** Opening Entries provided block **
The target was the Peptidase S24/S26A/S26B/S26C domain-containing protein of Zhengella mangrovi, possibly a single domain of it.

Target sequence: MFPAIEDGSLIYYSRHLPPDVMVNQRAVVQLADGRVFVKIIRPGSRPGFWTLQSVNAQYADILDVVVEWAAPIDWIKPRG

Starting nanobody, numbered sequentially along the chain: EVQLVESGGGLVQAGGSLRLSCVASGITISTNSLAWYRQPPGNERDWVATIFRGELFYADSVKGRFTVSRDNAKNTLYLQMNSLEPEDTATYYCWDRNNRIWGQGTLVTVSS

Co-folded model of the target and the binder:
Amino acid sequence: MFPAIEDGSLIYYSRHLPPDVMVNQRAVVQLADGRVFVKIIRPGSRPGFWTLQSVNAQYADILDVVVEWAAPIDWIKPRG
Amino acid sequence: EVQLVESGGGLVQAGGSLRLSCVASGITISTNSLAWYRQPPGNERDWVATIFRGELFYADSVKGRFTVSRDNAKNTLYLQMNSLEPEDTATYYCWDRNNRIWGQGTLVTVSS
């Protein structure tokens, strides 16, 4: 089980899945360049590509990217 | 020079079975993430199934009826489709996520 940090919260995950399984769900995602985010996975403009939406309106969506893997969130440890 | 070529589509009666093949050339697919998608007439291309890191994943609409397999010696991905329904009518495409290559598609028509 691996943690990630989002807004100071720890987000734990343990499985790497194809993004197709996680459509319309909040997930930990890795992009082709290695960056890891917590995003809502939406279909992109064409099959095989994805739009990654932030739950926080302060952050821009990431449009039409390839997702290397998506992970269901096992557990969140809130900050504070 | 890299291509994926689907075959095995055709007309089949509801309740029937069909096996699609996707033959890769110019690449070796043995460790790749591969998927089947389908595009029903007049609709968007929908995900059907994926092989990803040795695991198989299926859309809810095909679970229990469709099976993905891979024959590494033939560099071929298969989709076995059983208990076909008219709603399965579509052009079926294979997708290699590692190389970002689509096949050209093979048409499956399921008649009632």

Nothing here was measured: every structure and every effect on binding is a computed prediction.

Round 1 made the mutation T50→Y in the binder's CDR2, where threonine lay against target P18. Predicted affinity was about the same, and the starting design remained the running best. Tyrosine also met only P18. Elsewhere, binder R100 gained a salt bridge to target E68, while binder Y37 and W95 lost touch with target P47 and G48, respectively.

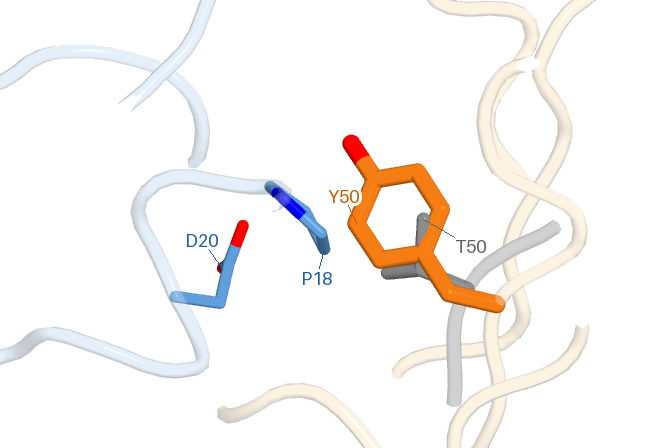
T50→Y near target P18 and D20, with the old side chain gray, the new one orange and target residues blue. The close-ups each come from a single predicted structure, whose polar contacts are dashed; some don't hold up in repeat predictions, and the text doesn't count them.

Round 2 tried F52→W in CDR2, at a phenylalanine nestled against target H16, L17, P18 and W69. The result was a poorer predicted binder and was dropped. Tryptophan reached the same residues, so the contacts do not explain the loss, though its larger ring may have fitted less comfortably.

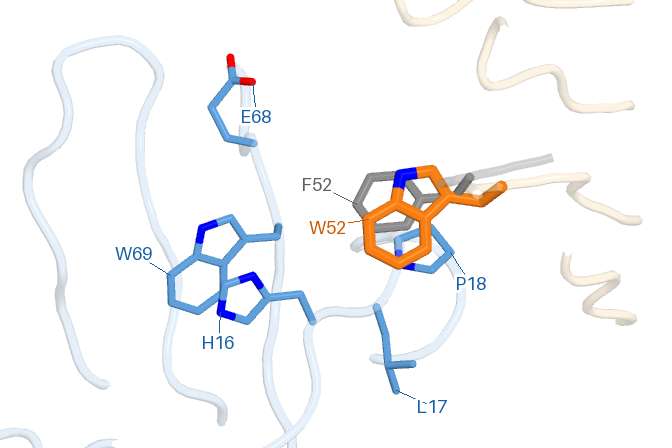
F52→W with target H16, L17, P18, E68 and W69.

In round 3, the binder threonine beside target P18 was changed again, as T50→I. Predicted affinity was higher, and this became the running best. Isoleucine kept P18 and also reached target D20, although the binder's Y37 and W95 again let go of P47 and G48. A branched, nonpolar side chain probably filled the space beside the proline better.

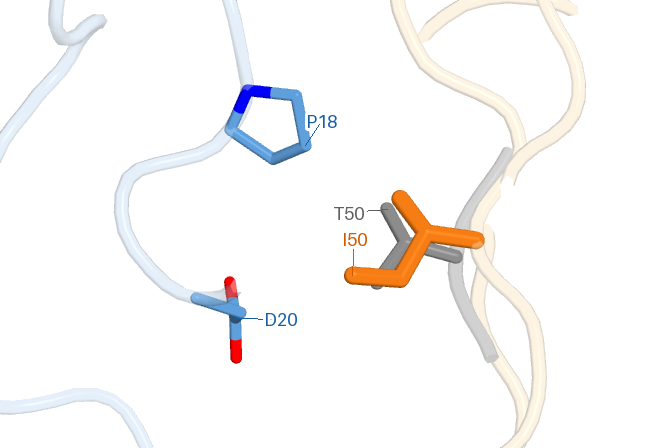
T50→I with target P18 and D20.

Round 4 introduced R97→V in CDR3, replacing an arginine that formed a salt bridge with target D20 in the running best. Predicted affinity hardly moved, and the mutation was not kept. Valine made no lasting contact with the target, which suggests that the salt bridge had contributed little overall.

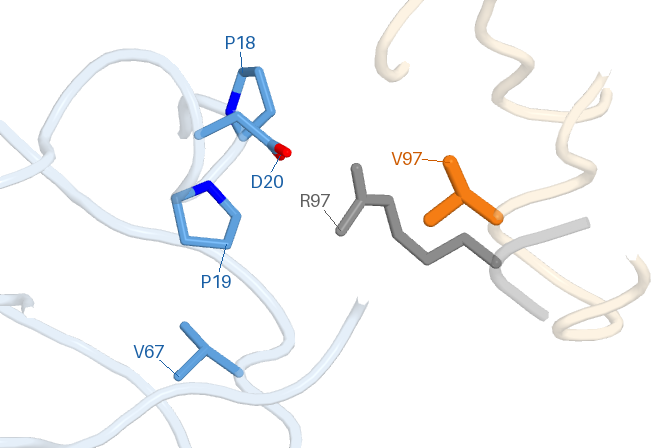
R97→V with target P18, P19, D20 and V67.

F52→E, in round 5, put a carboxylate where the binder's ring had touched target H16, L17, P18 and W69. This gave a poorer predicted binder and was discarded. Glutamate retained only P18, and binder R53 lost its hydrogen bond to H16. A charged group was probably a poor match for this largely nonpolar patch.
** Closing Entries provided block **
Aim of the exercise –
The data above are to be repeated word for word, with any pictures left out.

Problem solution –
The target was the Peptidase S24/S26A/S26B/S26C domain-containing protein of Zhengella mangrovi, possibly a single domain of it.

Target sequence: MFPAIEDGSLIYYSRHLPPDVMVNQRAVVQLADGRVFVKIIRPGSRPGFWTLQSVNAQYADILDVVVEWAAPIDWIKPRG

Starting nanobody, numbered sequentially along the chain: EVQLVESGGGLVQAGGSLRLSCVASGITISTNSLAWYRQPPGNERDWVATIFRGELFYADSVKGRFTVSRDNAKNTLYLQMNSLEPEDTATYYCWDRNNRIWGQGTLVTVSS

Co-folded model of the target and the binder:
Amino acid sequence: MFPAIEDGSLIYYSRHLPPDVMVNQRAVVQLADGRVFVKIIRPGSRPGFWTLQSVNAQYADILDVVVEWAAPIDWIKPRG
Amino acid sequence: EVQLVESGGGLVQAGGSLRLSCVASGITISTNSLAWYRQPPGNERDWVATIFRGELFYADSVKGRFTVSRDNAKNTLYLQMNSLEPEDTATYYCWDRNNRIWGQGTLVTVSS
């Protein structure tokens, strides 16, 4: 089980899945360049590509990217 | 020079079975993430199934009826489709996520 940090919260995950399984769900995602985010996975403009939406309106969506893997969130440890 | 070529589509009666093949050339697919998608007439291309890191994943609409397999010696991905329904009518495409290559598609028509 691996943690990630989002807004100071720890987000734990343990499985790497194809993004197709996680459509319309909040997930930990890795992009082709290695960056890891917590995003809502939406279909992109064409099959095989994805739009990654932030739950926080302060952050821009990431449009039409390839997702290397998506992970269901096992557990969140809130900050504070 | 890299291509994926689907075959095995055709007309089949509801309740029937069909096996699609996707033959890769110019690449070796043995460790790749591969998927089947389908595009029903007049609709968007929908995900059907994926092989990803040795695991198989299926859309809810095909679970229990469709099976993905891979024959590494033939560099071929298969989709076995059983208990076909008219709603399965579509052009079926294979997708290699590692190389970002689509096949050209093979048409499956399921008649009632």

Nothing here was measured: every structure and every effect on binding is a computed prediction.

Round 1 made the mutation T50→Y in the binder's CDR2, where threonine lay against target P18. Predicted affinity was about the same, and the starting design remained the running best. Tyrosine also met only P18. Elsewhere, binder R100 gained a salt bridge to target E68, while binder Y37 and W95 lost touch with target P47 and G48, respectively.

T50→Y near target P18 and D20, with the old side chain gray, the new one orange and target residues blue. The close-ups each come from a single predicted structure, whose polar contacts are dashed; some don't hold up in repeat predictions, and the text doesn't count them.

Round 2 tried F52→W in CDR2, at a phenylalanine nestled against target H16, L17, P18 and W69. The result was a poorer predicted binder and was dropped. Tryptophan reached the same residues, so the contacts do not explain the loss, though its larger ring may have fitted less comfortably.

F52→W with target H16, L17, P18, E68 and W69.

In round 3, the binder threonine beside target P18 was changed again, as T50→I. Predicted affinity was higher, and this became the running best. Isoleucine kept P18 and also reached target D20, although the binder's Y37 and W95 again let go of P47 and G48. A branched, nonpolar side chain probably filled the space beside the proline better.

T50→I with target P18 and D20.

Round 4 introduced R97→V in CDR3, replacing an arginine that formed a salt bridge with target D20 in the running best. Predicted affinity hardly moved, and the mutation was not kept. Valine made no lasting contact with the target, which suggests that the salt bridge had contributed little overall.

R97→V with target P18, P19, D20 and V67.

F52→E, in round 5, put a carboxylate where the binder's ring had touched target H16, L17, P18 and W69. This gave a poorer predicted binder and was discarded. Glutamate retained only P18, and binder R53 lost its hydrogen bond to H16. A charged group was probably a poor match for this largely nonpolar patch.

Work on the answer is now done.